In einer angespannten Lage wird gern, selbst in kleineren Einheiten als der ganzen Bevölkerung eines Landes, nach Schuldigen für die Misere gesucht, gewissermaßen nach Sündenböcken, und wenn Gefühle und nicht mehr Vernunft überhandnehmen, wird sogar häufig das Kind mit dem Bade ausgeschüttet. So auch im Falle des EU-Austrittes von Großbritannien.
Das britische Gesundheitswesen hat sich bis heute nicht verbessert, und neulich wurde bekannt, dass wegen Fachkräftemangel die Visavergabe für ausländische Bauarbeiter in Großbritannien ausgeweitet bzw. erleichtert wird.
Wie wird es weitergehen?
Großbritannien ging öfters eigene Wege bei der Bewältigung von Problemen und nicht immer waren diese erfolgreich. Mitte der 1920er Jahre waren mehr als eineinviertel Millionen Arbeitnehmer arbeitslos, von insgesamt 12 Millionen Versicherten. Drei Viertel davon arbeiteten in den angestammten, alten Grundindustrien, insbesondere in der Baumwoll- und Wollindustrie. Welche Möglichkeiten sahen die damals Verantwortlichen, um die Arbeitslosigkeit zu senken? Lohnkürzungen und dadurch Kostensenken, statt Investitionen, um die Produktivität zu steigern! Premierminister Stanley Baldwin, der aus einer Eisen-und-Stahl-Familie stammte, erklärte damals: »Alle Arbeiter in diesem Land müssen Lohnkürzungen hinnehmen, um der Industrie wieder auf die Beine zu helfen.« [zitiert aus Harold James: Schockmomente. Eine Weltgeschichte von Inflation und Globalisierung von 1850 bis heute. Verlag Herder GmbH, Freiburg in Breisgau 2022. S. 186]

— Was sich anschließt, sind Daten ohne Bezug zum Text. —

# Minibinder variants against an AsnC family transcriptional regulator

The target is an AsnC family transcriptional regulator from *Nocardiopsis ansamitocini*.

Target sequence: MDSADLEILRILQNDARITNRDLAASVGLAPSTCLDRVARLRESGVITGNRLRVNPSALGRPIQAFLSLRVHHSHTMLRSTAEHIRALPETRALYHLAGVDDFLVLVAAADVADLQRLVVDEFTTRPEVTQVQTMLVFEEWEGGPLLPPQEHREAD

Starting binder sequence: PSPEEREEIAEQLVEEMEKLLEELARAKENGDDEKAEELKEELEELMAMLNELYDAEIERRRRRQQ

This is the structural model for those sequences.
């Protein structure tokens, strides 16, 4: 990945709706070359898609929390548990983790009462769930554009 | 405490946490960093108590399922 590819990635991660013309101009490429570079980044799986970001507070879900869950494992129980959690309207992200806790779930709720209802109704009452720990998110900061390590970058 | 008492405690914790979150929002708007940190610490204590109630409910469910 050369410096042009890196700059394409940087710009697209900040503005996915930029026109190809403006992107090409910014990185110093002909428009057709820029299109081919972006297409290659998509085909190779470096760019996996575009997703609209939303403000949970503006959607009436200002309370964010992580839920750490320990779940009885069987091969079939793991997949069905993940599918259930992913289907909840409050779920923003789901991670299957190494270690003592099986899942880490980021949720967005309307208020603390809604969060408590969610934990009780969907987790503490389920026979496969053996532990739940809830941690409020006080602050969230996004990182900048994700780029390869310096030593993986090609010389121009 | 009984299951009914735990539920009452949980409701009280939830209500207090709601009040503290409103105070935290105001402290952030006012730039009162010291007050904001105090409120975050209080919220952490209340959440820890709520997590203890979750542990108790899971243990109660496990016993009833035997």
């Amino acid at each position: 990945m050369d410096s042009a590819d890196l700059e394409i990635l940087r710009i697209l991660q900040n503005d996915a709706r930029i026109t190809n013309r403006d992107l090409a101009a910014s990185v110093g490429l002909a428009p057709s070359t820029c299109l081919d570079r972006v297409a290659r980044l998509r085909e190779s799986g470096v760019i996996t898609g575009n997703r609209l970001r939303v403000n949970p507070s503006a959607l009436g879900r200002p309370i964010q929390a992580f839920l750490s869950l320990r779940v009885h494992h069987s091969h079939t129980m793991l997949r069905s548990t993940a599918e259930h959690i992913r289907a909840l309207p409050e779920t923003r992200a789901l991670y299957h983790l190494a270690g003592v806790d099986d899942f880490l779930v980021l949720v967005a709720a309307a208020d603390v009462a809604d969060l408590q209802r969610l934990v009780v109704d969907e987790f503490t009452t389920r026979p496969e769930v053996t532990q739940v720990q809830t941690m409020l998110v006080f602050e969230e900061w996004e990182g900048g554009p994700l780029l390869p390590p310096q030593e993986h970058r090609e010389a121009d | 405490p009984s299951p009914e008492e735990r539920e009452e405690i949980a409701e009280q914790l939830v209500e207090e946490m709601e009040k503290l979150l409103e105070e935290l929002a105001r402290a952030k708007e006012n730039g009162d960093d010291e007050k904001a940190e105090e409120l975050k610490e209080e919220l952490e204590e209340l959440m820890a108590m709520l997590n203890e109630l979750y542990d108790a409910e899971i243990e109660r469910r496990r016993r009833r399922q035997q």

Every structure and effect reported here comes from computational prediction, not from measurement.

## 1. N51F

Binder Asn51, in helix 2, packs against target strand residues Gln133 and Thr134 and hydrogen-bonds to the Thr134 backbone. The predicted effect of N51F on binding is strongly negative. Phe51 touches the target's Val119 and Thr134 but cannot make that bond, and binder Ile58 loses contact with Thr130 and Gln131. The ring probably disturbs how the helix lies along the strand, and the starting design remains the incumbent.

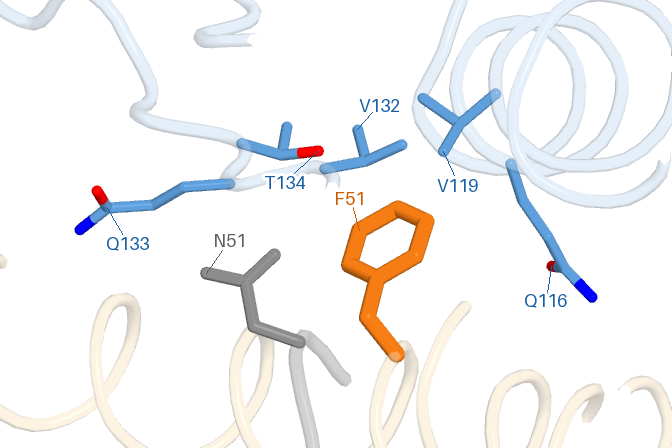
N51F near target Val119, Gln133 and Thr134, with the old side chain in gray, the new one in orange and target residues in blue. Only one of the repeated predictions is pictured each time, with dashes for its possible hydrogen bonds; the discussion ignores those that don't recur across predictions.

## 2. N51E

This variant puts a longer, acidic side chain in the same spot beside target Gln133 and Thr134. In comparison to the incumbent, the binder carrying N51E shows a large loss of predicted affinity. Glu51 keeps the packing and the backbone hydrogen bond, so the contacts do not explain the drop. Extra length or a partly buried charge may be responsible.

In den 1980er Jahren steuerte die „eiserne Lady“, Margaret Thatcher, die Geschicke des Landes. Auf der einen Seite vermochte sie zwar die wirtschaftliche und gesellschaftliche Stagnation ihres Staates aufzubrechen, aber auf der anderen Seite bildete sie Denkmuster aus, die noch längere Zeit nach ihr wirkten. Zum Beispiel, dass der Staat sich nicht in die Belange der Wirtschaft einmischen, sondern die Märkte unbehelligt lassen sollte. Also Deregulierung, genau das, was die Bankenexzesse begünstigte und in die Banken- und Finanzkrise 2008/2009 mündete. Auf derselben Linie lag die Vorstellung, dass der Staat nicht aktiv Spitzentechnologien fördern brauche, sie vielmehr von der Industrie allein kämen. Die USA haben schon viel eher vorgemacht, dass es umgekehrt laufen muss, der Staat als Mitinitiator und Förderer von Spitzentechnologie.

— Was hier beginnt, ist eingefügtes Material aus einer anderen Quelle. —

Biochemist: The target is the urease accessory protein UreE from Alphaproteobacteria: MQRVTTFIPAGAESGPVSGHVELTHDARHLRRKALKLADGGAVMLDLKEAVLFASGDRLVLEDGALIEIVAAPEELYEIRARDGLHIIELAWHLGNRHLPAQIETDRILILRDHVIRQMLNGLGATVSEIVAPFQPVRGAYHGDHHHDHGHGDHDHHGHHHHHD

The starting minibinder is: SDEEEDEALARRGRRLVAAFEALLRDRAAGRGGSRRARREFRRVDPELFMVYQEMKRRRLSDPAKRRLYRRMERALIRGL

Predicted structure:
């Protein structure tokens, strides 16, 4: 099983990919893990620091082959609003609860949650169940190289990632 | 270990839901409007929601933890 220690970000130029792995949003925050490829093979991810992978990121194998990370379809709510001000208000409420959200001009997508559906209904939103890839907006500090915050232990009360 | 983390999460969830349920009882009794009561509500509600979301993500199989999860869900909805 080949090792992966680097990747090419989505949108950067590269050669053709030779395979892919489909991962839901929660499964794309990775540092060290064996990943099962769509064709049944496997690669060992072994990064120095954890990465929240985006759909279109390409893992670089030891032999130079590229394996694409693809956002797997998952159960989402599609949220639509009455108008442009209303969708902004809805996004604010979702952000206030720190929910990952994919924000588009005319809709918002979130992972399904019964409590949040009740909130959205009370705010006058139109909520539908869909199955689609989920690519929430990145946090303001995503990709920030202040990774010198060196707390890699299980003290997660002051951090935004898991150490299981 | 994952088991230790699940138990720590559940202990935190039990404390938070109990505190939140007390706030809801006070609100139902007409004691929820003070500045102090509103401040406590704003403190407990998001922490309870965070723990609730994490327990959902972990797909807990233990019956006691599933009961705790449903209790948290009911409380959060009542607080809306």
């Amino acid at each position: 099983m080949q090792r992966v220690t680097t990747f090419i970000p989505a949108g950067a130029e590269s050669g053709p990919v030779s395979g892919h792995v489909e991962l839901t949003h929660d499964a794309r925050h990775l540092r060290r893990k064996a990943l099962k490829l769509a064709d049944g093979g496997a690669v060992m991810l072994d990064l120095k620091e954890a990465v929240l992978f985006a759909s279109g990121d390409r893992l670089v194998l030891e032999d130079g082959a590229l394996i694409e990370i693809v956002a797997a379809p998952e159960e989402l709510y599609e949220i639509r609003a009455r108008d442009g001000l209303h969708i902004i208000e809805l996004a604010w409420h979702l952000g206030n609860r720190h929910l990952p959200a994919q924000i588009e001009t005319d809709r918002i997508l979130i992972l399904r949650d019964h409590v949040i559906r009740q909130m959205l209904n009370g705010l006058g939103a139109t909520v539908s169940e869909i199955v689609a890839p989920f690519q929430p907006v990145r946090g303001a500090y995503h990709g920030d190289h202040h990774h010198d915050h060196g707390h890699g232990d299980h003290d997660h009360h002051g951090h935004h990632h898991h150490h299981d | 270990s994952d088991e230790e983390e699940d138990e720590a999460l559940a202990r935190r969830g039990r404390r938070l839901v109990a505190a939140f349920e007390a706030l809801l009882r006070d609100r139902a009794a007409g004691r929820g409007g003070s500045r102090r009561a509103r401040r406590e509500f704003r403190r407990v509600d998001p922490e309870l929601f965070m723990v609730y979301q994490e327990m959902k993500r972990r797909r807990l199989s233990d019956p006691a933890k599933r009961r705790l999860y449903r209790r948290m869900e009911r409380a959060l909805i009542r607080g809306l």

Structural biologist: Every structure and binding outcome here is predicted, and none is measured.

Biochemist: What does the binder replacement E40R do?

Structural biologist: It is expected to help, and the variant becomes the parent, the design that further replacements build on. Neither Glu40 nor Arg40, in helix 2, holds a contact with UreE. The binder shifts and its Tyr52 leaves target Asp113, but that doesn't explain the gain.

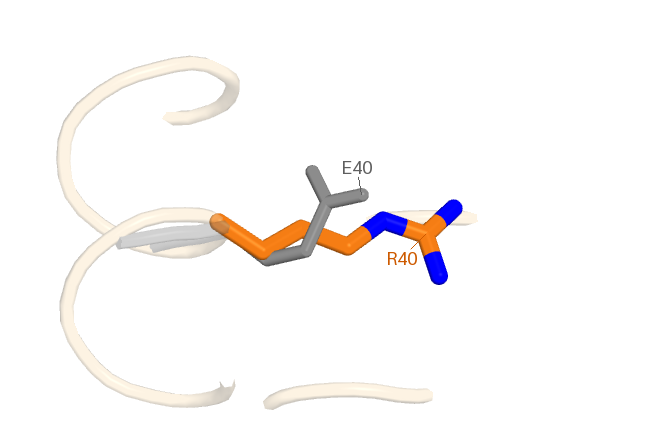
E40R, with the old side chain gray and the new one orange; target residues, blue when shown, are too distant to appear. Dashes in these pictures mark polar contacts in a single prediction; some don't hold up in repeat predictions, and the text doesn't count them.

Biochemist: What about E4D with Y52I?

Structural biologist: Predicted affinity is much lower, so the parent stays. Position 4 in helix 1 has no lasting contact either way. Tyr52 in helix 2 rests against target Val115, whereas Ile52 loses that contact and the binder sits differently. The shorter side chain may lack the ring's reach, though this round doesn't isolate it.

Inzwischen ist seit dem Austritt Großbritanniens aus der EU viel Wasser die Themse heruntergeflossen. Die Covid-19-Pandemie verlangte von der Bevölkerung größere Opfer, die britische Gelassenheit wurde angesichts leerer Regale nach dem EU-Austritt auf eine schwere Probe gestellt, der britische Brexitier und Hardliner Boris Johnson verlor seinen Job als Premierminister, und neuerdings beutelt auch die Inflation die britische Nation. Für den ärmsten Teil der Bevölkerung hieß es im letzten Winter: „eat or heat“ (essen oder heizen).

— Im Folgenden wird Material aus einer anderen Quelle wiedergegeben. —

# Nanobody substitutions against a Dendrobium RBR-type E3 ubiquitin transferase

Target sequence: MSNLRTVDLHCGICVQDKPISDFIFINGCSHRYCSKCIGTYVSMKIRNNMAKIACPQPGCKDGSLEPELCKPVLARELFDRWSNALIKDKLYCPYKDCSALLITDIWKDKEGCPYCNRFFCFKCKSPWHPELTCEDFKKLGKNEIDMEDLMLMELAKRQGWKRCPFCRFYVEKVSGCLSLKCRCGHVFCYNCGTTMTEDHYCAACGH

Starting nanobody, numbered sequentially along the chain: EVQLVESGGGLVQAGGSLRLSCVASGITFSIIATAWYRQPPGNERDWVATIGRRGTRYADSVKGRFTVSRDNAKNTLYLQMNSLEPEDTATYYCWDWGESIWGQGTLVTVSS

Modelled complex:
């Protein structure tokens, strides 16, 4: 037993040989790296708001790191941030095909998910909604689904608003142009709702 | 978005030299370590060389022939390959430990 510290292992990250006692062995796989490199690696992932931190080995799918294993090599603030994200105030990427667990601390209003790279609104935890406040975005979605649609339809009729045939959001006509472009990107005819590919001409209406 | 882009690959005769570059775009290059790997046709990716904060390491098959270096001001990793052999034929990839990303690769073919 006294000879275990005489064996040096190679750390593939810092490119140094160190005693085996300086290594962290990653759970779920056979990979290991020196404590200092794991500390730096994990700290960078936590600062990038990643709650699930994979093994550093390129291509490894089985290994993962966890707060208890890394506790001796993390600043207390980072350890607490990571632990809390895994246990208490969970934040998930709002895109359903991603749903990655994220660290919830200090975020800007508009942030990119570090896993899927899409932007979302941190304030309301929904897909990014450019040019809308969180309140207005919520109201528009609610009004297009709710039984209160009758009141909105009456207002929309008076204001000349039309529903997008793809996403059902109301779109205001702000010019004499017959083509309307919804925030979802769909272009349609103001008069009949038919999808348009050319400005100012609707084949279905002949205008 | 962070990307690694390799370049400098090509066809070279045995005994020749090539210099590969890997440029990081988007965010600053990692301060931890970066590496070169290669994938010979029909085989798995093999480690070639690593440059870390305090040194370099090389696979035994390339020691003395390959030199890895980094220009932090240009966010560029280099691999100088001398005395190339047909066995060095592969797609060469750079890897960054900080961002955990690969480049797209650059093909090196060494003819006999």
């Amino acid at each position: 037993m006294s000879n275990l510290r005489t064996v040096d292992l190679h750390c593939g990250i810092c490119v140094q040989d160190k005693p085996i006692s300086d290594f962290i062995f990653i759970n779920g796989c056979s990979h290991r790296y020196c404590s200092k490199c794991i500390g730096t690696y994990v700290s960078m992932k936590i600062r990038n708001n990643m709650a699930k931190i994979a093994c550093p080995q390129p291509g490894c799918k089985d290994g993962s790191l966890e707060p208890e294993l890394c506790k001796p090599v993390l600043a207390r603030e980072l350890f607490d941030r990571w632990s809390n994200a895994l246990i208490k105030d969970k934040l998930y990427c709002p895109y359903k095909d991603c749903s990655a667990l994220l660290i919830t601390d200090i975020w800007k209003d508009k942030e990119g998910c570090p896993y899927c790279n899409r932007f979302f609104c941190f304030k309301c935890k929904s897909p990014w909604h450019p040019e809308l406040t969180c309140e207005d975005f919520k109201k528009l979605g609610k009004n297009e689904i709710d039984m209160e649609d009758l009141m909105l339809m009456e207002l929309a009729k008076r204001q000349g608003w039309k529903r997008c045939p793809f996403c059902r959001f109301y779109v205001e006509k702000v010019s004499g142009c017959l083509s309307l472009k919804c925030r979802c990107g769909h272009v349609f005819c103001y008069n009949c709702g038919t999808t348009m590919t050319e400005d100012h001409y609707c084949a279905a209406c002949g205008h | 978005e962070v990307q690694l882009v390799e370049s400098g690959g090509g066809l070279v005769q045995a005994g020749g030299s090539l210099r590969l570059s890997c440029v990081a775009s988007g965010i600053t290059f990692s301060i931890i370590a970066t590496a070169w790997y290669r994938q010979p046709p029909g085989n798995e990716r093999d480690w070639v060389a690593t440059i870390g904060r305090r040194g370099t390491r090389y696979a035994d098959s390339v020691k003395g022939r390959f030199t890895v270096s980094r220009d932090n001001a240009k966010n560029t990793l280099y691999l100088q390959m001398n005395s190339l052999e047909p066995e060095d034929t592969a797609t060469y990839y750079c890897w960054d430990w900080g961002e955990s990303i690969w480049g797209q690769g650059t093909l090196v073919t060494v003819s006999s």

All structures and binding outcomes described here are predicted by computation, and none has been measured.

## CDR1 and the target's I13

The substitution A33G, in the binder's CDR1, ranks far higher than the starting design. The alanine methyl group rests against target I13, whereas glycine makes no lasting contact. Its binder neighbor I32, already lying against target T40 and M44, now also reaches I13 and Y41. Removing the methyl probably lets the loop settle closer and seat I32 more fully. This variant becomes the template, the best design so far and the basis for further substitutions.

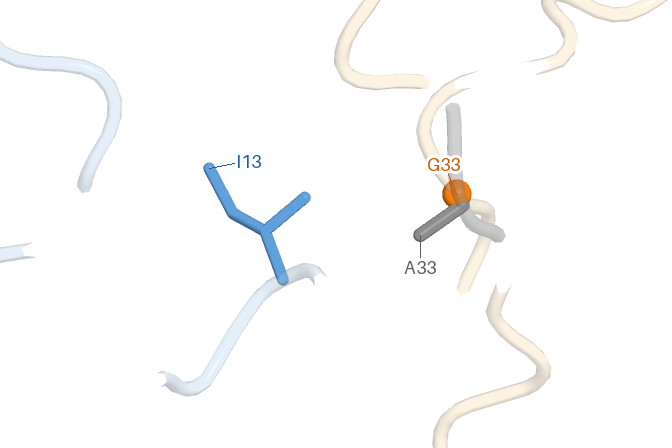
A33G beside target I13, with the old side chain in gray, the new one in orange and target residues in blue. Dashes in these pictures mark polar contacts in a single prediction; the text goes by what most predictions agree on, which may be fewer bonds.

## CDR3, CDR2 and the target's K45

Vielleicht ist jetzt der Zeitpunkt gekommen, indem die Vernunft wieder die Oberhand gewinnt. Am 27.2. 2023 wurde gemeldet, dass der jahrelange Streit zwischen Großbritannien und der EU um den Warenverkehr nach Nordirland ein Ende hat, und eine Einigung erzielt wurde, das Windsor-Abkommen. Ist es das erste Zeichen eines neuen britischen Ansatzes?